If confirmed, the doe would mark the seventh detection of chronic wasting disease in the Libby area. The first was discovered west of the Continental Divide in the wild in late May.
As of Sept. 6, Fish, Wildlife and Parks has submitted 117 samples from the Libby area for chronic wasting disease testing. All positive detections thus far have involved white-tailed deer.
There is no known transmission of the disease to humans or other animals including pets or livestock. It affects the nervous system of mule deer, white-tailed deer, elk and moose, and is slow acting and always fatal.
In response to the detections, the Libby CWD Management Zone was established with the goal to identify the prevalence and distribution of the disease.

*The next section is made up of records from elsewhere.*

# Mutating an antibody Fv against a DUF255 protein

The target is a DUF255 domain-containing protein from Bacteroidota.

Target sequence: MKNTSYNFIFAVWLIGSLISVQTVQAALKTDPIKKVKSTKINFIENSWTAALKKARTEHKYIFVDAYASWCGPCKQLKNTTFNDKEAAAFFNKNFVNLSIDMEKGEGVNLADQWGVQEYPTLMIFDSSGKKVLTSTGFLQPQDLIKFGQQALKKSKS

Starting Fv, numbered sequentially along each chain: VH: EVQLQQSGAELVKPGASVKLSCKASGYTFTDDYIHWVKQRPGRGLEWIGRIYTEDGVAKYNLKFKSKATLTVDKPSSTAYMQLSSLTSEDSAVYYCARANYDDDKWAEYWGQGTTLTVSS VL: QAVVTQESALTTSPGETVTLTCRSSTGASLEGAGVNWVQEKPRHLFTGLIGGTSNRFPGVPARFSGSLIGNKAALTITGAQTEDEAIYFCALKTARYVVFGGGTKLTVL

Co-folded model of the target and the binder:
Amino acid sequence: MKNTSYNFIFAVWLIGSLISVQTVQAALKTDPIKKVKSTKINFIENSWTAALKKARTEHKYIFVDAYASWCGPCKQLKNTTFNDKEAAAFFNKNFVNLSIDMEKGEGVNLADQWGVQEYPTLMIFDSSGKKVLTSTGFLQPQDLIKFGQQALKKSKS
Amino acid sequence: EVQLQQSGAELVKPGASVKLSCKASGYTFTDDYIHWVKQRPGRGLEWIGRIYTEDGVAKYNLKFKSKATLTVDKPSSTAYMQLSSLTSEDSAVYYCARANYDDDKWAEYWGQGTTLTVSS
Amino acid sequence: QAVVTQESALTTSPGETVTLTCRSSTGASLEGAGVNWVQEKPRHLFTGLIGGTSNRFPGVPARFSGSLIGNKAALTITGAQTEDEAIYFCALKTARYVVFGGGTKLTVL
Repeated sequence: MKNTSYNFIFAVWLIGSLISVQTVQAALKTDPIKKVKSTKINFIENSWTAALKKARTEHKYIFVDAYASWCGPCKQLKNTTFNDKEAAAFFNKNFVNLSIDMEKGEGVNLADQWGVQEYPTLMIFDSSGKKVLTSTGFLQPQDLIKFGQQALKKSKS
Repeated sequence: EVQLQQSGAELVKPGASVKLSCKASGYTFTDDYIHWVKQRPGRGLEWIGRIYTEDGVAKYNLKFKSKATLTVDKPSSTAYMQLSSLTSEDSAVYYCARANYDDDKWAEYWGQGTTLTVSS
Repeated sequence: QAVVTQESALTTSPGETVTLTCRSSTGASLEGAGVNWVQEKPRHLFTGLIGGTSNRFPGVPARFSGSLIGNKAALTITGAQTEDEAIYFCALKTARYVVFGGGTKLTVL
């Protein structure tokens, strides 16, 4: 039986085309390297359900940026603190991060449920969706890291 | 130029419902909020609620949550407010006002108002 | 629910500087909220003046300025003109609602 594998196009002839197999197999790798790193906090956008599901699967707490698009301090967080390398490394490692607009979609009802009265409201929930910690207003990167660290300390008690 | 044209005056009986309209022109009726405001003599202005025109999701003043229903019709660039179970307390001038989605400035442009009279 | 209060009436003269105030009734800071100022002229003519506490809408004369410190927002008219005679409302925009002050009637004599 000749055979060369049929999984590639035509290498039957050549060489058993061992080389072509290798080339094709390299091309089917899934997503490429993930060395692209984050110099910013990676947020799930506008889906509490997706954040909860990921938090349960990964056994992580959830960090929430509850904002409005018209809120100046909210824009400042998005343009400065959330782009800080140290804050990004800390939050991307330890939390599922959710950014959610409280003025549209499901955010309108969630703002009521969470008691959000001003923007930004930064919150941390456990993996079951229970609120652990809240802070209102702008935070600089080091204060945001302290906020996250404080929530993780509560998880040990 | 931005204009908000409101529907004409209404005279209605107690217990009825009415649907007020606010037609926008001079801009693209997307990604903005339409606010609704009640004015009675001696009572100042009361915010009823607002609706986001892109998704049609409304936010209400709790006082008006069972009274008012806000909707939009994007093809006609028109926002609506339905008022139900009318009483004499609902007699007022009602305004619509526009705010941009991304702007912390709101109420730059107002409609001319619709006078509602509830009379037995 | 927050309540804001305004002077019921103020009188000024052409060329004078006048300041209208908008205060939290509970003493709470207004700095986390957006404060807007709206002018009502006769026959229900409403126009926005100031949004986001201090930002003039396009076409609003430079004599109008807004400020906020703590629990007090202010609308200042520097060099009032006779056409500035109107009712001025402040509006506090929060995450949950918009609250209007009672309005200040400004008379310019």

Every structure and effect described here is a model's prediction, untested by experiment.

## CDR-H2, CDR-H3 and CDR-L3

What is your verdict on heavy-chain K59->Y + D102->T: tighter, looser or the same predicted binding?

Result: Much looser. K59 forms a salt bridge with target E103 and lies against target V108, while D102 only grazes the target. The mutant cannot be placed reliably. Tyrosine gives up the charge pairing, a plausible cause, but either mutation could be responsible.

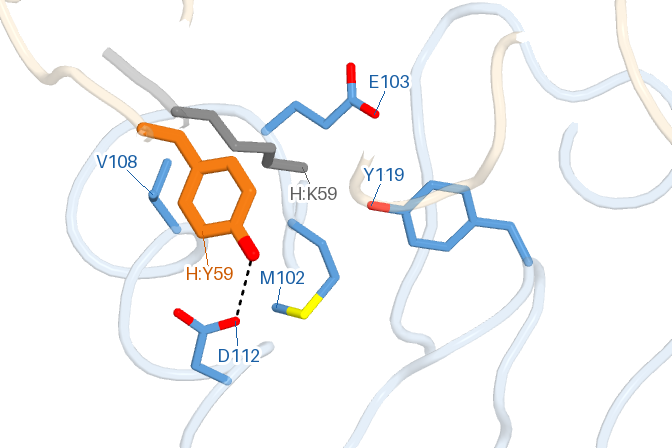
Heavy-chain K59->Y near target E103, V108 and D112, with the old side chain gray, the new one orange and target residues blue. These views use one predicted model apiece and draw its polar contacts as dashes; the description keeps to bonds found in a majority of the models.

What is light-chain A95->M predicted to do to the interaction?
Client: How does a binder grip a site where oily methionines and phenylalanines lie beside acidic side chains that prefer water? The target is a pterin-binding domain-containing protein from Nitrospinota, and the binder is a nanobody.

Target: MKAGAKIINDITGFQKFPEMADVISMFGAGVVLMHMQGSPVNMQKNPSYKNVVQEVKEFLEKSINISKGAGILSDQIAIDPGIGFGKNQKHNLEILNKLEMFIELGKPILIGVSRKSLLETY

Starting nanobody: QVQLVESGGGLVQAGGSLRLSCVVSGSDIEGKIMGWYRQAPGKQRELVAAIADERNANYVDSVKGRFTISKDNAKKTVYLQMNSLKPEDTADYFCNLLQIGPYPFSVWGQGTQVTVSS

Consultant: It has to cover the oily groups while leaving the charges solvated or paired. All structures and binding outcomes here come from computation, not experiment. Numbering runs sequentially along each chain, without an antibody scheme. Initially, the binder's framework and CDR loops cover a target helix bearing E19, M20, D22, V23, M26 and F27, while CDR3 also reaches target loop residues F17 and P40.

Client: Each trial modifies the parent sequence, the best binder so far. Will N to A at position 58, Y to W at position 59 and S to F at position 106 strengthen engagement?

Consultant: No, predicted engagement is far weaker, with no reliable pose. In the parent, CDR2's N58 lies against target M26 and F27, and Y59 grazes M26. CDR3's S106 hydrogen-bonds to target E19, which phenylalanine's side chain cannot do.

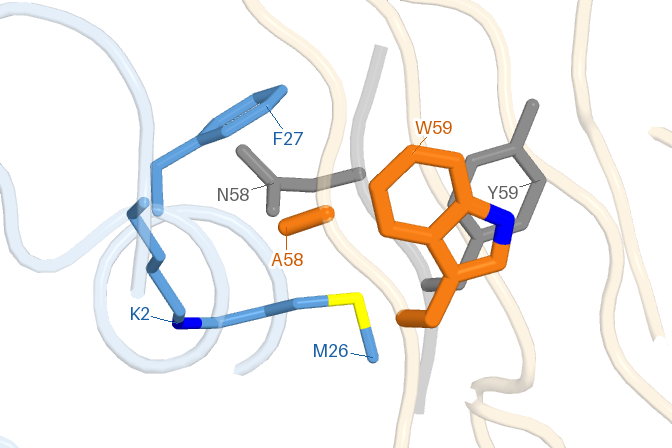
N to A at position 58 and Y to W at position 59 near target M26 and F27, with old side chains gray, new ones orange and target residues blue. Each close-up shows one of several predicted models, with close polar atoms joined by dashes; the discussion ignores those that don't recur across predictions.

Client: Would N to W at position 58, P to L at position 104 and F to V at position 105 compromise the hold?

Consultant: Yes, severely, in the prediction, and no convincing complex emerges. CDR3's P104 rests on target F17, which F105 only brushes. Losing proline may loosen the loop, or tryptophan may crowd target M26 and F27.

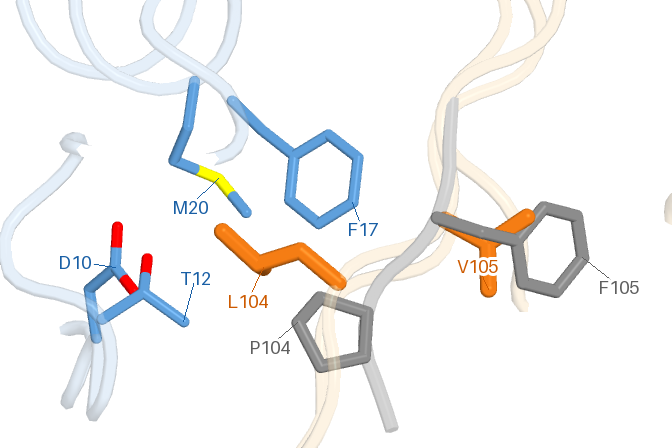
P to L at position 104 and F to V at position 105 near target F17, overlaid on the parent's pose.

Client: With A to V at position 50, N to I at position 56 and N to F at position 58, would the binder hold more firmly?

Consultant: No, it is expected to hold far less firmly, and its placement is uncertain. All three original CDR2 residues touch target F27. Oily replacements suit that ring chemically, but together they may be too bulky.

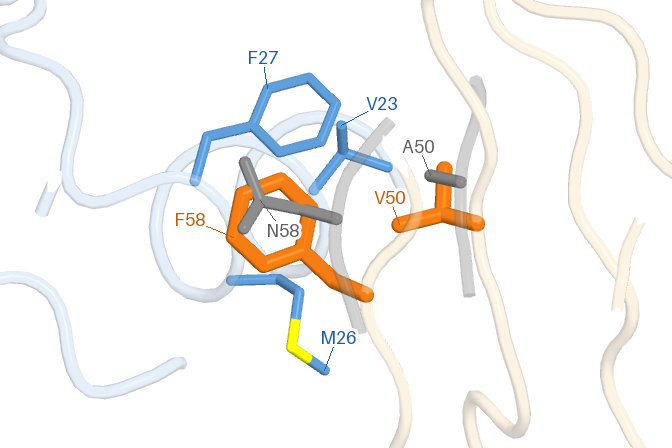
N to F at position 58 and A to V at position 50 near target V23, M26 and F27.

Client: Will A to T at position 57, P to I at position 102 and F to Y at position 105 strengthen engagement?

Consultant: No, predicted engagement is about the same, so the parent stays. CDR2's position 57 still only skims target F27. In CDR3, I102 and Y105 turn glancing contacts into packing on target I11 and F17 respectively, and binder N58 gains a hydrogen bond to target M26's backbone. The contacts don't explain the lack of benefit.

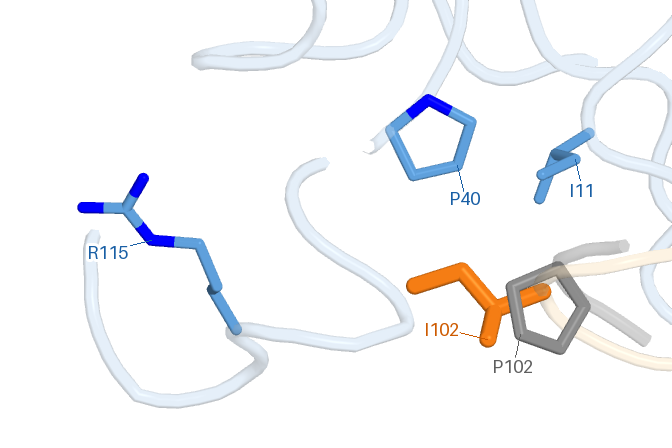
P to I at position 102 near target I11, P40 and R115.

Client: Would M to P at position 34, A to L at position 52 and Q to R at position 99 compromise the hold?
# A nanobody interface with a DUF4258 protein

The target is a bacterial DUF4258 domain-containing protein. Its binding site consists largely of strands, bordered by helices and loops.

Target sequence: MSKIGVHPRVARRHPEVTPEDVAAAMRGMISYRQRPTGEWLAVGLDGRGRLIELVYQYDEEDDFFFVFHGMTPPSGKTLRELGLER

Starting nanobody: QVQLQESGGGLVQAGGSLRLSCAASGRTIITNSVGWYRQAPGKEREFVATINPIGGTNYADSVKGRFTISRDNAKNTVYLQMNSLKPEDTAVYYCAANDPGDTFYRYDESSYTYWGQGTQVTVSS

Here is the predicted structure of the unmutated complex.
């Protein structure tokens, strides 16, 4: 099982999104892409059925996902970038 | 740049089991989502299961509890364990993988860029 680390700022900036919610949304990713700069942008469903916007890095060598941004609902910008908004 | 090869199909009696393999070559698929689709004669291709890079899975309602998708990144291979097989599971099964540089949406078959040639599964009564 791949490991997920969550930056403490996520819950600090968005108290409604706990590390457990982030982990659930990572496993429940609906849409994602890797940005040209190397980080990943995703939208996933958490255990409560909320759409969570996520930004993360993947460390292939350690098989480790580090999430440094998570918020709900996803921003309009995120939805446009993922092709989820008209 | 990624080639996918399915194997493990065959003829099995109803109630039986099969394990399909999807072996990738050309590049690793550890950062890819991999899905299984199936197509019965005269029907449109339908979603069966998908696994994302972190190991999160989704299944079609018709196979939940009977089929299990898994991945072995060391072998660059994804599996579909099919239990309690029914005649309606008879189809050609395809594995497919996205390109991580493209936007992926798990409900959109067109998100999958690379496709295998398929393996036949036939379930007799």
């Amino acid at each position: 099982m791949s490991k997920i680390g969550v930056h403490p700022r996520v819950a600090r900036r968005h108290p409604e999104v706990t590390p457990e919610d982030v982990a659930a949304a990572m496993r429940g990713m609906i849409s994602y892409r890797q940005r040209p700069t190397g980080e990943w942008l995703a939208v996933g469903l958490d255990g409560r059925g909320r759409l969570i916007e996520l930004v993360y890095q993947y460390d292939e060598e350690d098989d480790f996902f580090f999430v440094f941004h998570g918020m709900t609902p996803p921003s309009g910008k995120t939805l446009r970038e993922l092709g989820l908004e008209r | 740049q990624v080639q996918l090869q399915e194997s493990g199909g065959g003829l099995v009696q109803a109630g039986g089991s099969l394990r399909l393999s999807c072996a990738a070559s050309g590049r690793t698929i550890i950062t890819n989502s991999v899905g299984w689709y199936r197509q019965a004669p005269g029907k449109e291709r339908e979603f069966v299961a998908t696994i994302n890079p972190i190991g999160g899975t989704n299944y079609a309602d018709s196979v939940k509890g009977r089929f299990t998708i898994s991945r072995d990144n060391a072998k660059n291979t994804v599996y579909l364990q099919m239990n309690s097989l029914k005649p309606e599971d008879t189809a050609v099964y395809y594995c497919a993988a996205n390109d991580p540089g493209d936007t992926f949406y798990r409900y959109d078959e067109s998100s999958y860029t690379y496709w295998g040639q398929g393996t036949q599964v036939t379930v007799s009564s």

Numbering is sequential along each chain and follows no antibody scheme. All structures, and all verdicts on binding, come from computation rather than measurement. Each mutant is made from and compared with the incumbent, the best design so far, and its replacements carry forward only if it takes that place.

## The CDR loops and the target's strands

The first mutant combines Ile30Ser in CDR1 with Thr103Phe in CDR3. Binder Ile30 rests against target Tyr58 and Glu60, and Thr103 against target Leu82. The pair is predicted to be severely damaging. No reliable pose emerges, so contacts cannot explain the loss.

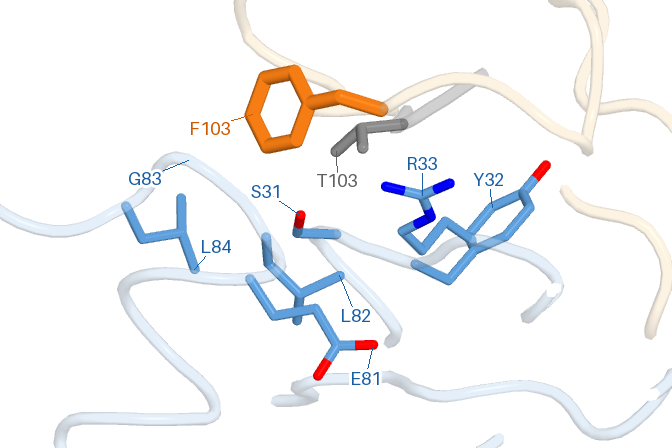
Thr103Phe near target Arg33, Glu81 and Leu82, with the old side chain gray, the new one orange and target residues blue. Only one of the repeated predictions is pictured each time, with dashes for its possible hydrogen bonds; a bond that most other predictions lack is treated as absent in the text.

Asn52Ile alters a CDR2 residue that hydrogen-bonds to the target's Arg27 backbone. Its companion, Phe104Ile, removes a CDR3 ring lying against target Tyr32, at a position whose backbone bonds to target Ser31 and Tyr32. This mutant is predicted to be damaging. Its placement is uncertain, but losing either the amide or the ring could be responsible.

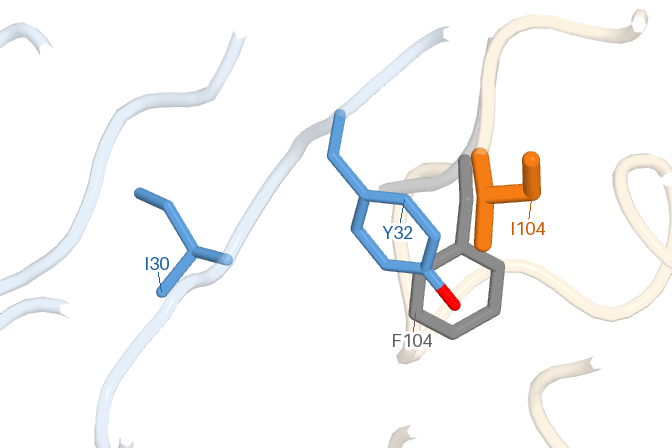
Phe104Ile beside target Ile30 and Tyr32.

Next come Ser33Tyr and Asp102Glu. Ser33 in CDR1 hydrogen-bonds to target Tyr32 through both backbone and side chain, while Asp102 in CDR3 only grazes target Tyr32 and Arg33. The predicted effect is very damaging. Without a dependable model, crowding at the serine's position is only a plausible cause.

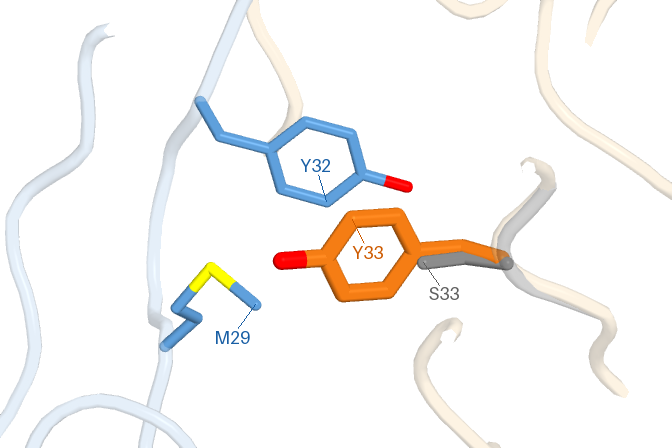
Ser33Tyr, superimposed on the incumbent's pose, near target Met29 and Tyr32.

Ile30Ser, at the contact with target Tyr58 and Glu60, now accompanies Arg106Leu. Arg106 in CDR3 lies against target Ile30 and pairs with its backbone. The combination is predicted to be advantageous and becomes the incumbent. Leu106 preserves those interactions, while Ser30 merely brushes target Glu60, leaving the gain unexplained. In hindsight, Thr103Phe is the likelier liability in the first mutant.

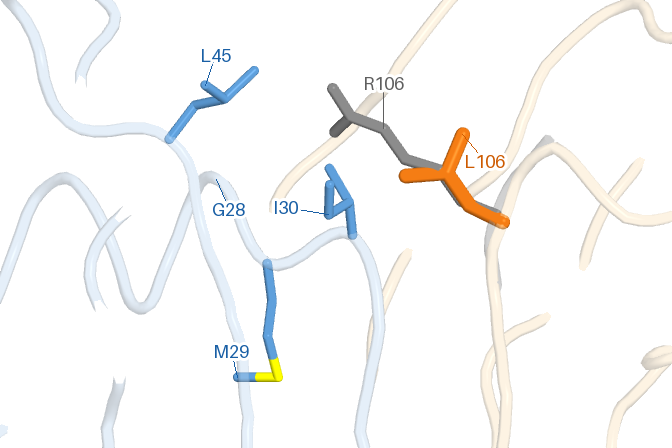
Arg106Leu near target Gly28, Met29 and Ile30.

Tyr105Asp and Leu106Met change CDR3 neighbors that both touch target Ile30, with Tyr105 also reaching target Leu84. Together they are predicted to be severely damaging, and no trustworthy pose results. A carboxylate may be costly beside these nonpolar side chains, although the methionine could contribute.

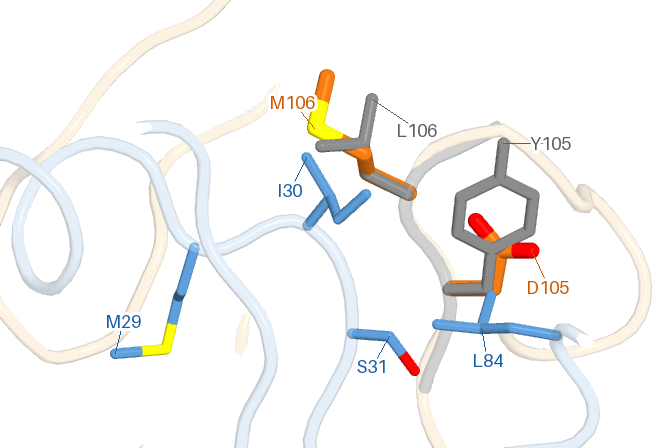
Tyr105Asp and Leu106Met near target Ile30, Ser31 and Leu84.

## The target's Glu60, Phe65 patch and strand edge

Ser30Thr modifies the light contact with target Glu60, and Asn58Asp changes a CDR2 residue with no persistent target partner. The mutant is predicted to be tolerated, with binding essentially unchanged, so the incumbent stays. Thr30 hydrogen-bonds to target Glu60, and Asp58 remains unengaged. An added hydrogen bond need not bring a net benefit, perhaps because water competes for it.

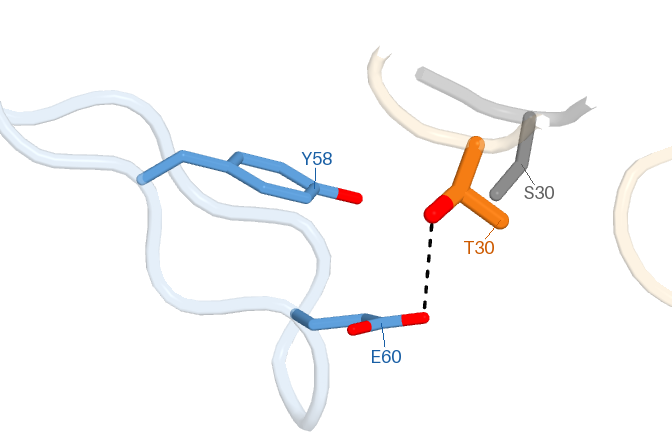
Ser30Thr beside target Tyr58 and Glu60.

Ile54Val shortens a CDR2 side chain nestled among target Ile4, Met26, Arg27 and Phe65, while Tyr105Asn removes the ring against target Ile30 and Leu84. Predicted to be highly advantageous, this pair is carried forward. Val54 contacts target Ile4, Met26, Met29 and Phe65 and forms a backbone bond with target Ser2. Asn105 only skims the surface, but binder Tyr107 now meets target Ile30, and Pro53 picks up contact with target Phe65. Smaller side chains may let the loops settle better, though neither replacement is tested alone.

The area encompasses roughly 10 miles around the detection sites. All deer, elk and moose harvested within the management zone must be checked and sampled within three days.
This includes any that are harvested with a Libby Special CWD Hunt B license and any other type of license. Hunters who quarter or bone out their animal in the field must bring the head for sampling.
Before Oct. 26, hunters who successfully harvest an animal are required to bring the head to the Fish, Wildlife and Parks Libby office at 385 Fish Hatchery Road.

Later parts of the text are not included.